The report’s author, Anjani Chandra, a health scientist with the US National Center for Health Statistics, found that, “21 percent of the wealthiest women had sought fertility services, compared to 13 percent of the poorest women. Fifteen percent of white women aged 15 to 44 had gotten medical treatment for infertility, compared to only 8 percent of Hispanic and black women.”
So, even though previous research has shown the ability to have a baby remains about the same across income levels and race, poorer women and minority women are less likely to seek advice and treatment on fertility issues. In addition, according to Chandra, “the research suggests that poorer women and minority women share the same desire for children as other women.”
While cultural acceptance of fertility treatments are at play, the significant cost of fertility treatment and insurance coverage definitely play a role in why less wealthy women seek assistance in having a baby. IVF is known to cost in the thousands of dollars, without guaranteed outcomes, and is not often covered by insurance, making it a difficult option for those without sufficient means.

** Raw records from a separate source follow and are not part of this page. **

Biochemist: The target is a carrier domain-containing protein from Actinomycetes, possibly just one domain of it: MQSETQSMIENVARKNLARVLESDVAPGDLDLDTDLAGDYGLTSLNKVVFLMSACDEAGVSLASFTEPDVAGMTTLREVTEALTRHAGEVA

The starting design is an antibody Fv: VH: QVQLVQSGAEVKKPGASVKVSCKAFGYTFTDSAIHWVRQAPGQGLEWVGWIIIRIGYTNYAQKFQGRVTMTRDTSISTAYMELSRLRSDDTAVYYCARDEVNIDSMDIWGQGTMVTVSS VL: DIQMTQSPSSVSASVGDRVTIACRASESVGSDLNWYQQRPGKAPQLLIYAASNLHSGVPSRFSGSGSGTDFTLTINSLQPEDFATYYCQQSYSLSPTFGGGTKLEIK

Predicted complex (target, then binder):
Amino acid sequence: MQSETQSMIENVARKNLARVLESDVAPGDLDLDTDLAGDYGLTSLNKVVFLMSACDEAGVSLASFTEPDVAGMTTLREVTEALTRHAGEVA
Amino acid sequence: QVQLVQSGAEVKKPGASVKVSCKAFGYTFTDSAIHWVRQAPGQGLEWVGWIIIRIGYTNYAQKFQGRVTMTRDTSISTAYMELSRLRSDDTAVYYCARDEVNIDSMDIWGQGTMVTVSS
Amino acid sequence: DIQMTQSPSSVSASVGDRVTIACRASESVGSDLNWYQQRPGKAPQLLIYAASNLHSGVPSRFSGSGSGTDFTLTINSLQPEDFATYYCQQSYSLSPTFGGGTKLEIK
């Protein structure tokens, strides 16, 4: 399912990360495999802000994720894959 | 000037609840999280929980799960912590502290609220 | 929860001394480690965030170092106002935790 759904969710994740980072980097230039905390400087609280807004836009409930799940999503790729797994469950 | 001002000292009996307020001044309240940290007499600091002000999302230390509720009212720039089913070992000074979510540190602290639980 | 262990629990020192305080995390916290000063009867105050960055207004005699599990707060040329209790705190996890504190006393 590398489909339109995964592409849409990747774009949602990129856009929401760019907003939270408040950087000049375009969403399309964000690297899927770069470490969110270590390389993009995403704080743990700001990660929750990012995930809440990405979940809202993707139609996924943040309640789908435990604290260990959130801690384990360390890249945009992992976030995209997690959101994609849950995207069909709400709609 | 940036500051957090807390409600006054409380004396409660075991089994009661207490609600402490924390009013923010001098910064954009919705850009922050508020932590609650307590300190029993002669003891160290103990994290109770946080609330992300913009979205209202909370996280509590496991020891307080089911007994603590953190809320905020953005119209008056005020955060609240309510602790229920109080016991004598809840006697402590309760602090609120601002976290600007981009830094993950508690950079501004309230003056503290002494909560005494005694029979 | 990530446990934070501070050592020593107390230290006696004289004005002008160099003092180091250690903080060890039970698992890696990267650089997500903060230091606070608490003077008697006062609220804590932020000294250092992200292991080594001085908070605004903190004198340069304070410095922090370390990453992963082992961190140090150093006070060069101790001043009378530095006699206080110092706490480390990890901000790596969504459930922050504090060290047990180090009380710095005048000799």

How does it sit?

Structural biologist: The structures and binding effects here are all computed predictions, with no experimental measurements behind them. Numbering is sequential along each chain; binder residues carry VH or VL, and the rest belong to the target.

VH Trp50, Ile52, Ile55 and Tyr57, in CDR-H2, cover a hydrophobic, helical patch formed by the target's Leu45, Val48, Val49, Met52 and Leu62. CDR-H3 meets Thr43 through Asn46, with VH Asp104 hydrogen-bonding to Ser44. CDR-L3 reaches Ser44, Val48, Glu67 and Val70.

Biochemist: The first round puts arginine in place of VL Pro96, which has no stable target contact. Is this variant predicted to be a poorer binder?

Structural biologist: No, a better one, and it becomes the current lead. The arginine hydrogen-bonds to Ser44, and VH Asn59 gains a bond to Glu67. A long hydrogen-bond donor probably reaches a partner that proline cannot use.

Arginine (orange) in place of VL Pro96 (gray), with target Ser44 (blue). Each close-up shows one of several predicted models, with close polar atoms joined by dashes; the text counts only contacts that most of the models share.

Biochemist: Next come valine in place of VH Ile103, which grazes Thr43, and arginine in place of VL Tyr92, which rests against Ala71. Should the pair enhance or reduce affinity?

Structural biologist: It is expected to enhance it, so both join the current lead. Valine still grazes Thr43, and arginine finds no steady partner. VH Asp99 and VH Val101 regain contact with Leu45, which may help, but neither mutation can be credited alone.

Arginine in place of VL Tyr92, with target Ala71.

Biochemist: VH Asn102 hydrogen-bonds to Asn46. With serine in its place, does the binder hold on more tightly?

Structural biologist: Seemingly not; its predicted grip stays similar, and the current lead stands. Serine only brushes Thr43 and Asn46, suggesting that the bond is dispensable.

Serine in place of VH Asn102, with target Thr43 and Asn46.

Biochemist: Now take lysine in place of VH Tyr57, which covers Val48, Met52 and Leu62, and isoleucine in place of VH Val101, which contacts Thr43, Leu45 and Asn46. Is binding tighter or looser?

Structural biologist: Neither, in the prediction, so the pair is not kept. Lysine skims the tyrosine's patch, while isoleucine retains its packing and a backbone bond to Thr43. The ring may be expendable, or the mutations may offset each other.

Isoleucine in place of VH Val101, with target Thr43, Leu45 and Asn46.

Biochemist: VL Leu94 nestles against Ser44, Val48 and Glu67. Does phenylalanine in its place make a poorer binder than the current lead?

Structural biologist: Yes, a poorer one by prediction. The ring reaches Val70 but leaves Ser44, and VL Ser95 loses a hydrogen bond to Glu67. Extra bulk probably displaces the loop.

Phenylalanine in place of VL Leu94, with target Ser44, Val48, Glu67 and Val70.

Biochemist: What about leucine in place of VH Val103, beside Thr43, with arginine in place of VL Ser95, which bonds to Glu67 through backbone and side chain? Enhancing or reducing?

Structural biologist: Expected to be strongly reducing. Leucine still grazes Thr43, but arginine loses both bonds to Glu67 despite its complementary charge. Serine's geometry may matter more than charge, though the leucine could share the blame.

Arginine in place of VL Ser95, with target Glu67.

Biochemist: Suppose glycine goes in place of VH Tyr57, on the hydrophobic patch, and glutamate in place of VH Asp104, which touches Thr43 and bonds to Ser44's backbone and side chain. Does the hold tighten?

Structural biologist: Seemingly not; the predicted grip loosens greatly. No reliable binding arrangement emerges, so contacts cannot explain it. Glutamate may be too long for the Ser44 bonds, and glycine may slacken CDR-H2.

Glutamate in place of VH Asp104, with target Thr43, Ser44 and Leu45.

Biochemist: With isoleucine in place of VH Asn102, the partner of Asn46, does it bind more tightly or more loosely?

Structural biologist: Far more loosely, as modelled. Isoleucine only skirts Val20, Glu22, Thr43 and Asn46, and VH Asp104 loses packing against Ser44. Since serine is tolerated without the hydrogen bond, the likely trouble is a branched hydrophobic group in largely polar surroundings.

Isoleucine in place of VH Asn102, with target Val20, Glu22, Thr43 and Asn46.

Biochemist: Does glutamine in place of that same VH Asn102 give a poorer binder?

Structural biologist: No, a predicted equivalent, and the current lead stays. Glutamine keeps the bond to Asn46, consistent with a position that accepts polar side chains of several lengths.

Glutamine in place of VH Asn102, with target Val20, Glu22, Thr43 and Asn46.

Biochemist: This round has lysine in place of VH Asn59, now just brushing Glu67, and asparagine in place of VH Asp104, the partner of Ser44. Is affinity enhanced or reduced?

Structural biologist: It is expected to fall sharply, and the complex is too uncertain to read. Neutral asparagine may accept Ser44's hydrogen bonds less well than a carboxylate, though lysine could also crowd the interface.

But are IVF and other fertility treatments really just for the wealthy? Erin Pizzorno isn’t wealthy, but she refused to give up on her dream of having a baby. Hosting auctions, saving every penny and even conducting a successful Fertility Fundraisier for their first IVF treatment. After years of dedication, Erin and her husband are currently on the path to parenthood, “While my husband and I aren’t wealthy, I didn’t grow up poor. I knew there were ways we can accomplish our goal of making a family. I’ve always been very resourceful, so I put those skills to work towards fertility treatments.”
Affording fertility treatments can be a daunting task for many, but for poor women, the task seems bleak. But it isn’t impossible, and often times infertility drugs (rather than expensive IVF treatments) and seeking medical advice might prove helpful.